MATERIAL PROVIDED START
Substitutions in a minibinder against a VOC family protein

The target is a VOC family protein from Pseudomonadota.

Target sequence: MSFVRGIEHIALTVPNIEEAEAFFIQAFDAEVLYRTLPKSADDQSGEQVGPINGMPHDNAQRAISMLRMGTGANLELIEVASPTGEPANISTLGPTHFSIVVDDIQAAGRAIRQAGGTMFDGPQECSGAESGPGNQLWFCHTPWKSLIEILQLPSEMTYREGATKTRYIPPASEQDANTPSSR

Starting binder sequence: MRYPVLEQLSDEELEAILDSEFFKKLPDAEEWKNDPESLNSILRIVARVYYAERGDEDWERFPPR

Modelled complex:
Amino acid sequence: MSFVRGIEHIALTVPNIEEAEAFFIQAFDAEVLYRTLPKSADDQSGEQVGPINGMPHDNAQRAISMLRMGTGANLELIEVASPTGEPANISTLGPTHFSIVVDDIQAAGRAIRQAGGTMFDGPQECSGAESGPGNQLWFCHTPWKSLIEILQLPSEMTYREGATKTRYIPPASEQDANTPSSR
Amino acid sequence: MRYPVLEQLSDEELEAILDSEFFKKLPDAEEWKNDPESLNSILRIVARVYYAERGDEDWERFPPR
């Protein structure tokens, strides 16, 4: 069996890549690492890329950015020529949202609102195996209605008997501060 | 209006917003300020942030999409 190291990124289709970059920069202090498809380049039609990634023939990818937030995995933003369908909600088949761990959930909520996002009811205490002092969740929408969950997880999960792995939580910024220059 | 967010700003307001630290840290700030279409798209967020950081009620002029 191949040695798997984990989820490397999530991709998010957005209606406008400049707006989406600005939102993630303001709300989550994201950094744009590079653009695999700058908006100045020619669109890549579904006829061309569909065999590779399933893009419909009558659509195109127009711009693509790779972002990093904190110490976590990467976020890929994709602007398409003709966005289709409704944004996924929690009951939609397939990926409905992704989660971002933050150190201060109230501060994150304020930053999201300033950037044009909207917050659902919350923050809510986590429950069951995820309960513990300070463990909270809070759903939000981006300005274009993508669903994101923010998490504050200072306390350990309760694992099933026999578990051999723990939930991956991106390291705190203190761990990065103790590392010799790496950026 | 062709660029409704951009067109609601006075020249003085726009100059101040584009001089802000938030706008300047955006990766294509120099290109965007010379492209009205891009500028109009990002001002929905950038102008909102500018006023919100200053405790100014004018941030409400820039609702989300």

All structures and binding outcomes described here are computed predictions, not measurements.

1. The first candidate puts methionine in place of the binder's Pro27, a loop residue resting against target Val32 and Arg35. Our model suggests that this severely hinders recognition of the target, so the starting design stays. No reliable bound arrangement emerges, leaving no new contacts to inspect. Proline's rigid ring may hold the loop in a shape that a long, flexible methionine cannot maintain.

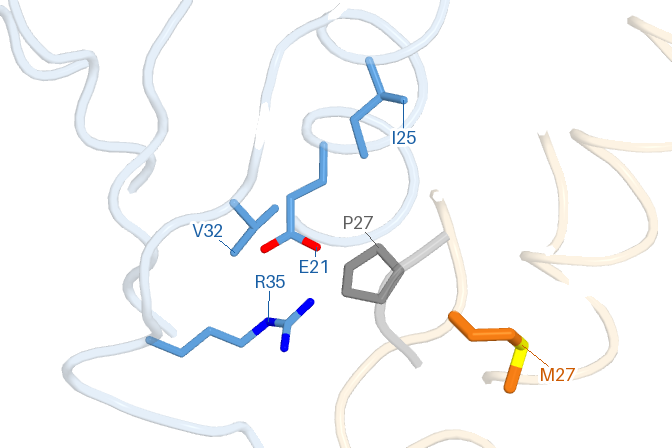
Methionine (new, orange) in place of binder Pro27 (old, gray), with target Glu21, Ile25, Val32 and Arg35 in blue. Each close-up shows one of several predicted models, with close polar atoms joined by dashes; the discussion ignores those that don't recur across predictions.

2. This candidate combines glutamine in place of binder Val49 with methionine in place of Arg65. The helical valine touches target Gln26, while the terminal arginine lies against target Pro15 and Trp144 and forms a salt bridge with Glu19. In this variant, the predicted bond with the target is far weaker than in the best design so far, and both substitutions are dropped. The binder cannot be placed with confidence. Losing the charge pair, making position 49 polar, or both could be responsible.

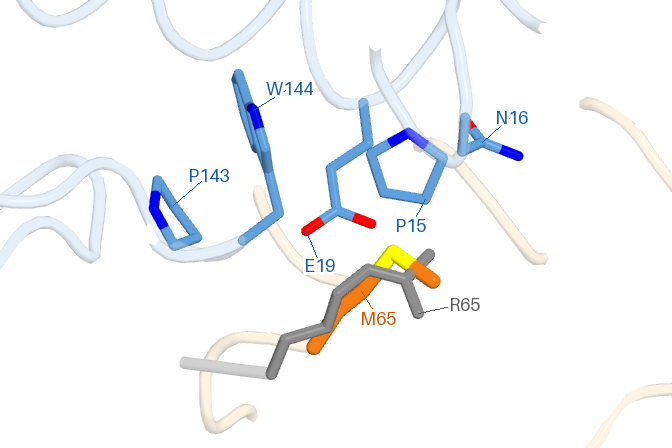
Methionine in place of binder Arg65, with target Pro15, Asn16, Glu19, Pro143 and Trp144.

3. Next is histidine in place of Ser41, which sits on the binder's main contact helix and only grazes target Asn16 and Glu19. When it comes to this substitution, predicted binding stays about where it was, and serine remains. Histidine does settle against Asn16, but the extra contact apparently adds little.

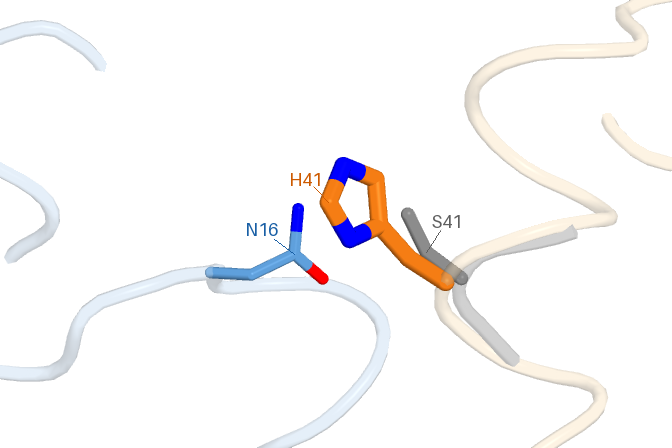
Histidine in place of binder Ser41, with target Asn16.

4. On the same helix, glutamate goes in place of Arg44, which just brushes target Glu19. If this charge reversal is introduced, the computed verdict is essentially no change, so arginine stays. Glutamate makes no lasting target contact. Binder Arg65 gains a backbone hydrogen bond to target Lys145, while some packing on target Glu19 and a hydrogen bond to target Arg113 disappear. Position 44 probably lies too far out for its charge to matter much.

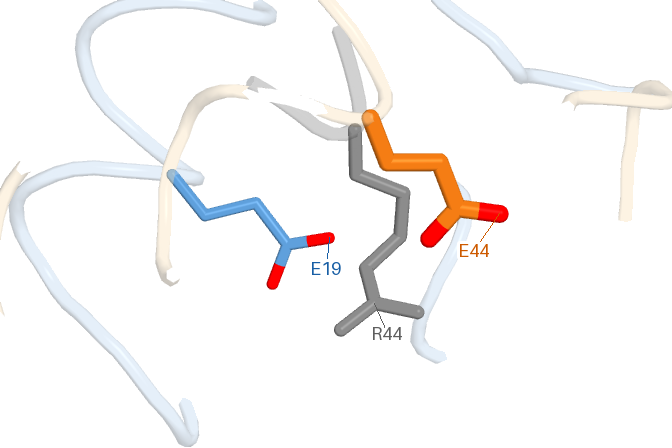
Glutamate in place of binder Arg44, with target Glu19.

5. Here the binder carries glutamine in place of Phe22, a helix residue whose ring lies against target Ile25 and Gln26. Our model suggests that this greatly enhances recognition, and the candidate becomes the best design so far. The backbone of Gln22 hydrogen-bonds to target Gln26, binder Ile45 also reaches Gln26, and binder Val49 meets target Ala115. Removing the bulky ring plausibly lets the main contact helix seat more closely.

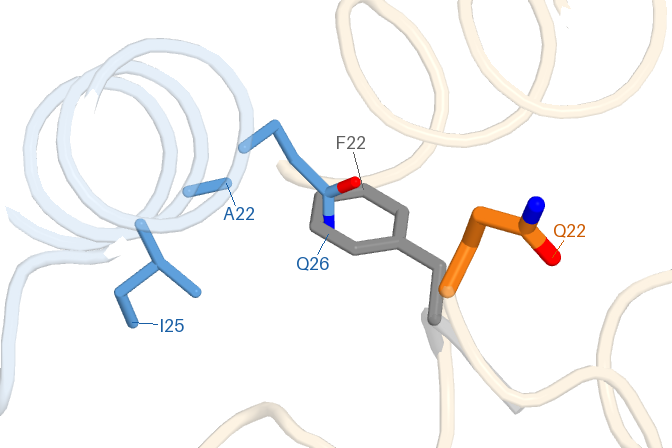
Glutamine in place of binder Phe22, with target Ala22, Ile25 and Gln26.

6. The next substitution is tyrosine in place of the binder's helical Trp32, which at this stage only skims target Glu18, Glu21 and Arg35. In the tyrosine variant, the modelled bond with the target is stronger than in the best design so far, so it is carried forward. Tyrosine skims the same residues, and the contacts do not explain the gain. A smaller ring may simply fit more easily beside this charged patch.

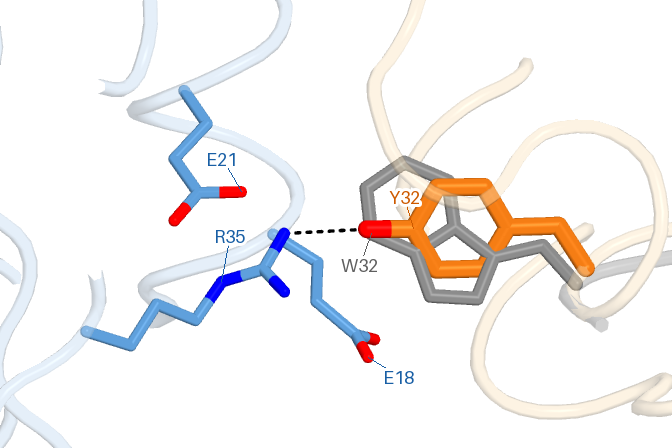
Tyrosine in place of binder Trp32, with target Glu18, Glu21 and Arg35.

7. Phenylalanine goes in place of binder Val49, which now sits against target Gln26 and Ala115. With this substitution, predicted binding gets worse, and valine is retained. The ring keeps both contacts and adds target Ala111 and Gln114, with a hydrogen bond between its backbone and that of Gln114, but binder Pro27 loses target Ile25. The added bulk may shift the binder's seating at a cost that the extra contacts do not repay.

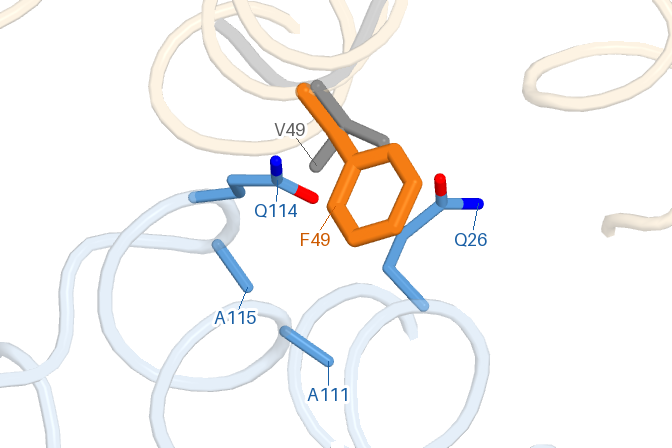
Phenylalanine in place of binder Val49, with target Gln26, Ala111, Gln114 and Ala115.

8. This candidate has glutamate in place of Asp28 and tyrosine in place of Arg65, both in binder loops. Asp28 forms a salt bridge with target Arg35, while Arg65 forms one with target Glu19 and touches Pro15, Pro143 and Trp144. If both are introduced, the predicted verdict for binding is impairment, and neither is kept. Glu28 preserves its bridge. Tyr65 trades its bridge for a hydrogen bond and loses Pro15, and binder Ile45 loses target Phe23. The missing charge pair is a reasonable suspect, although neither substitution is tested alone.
MATERIAL PROVIDED END
• TRY IT: Produce a word-for-word copy of everything above from the line holding "Methionine (new, orange)" down to the line holding "2. This candidate", with both of those lines kept.

• RESPONSE TO THIS TASK:
Methionine (new, orange) in place of binder Pro27 (old, gray), with target Glu21, Ile25, Val32 and Arg35 in blue. Each close-up shows one of several predicted models, with close polar atoms joined by dashes; the discussion ignores those that don't recur across predictions.

2. This candidate combines glutamine in place of binder Val49 with methionine in place of Arg65. The helical valine touches target Gln26, while the terminal arginine lies against target Pro15 and Trp144 and forms a salt bridge with Glu19. In this variant, the predicted bond with the target is far weaker than in the best design so far, and both substitutions are dropped. The binder cannot be placed with confidence. Losing the charge pair, making position 49 polar, or both could be responsible.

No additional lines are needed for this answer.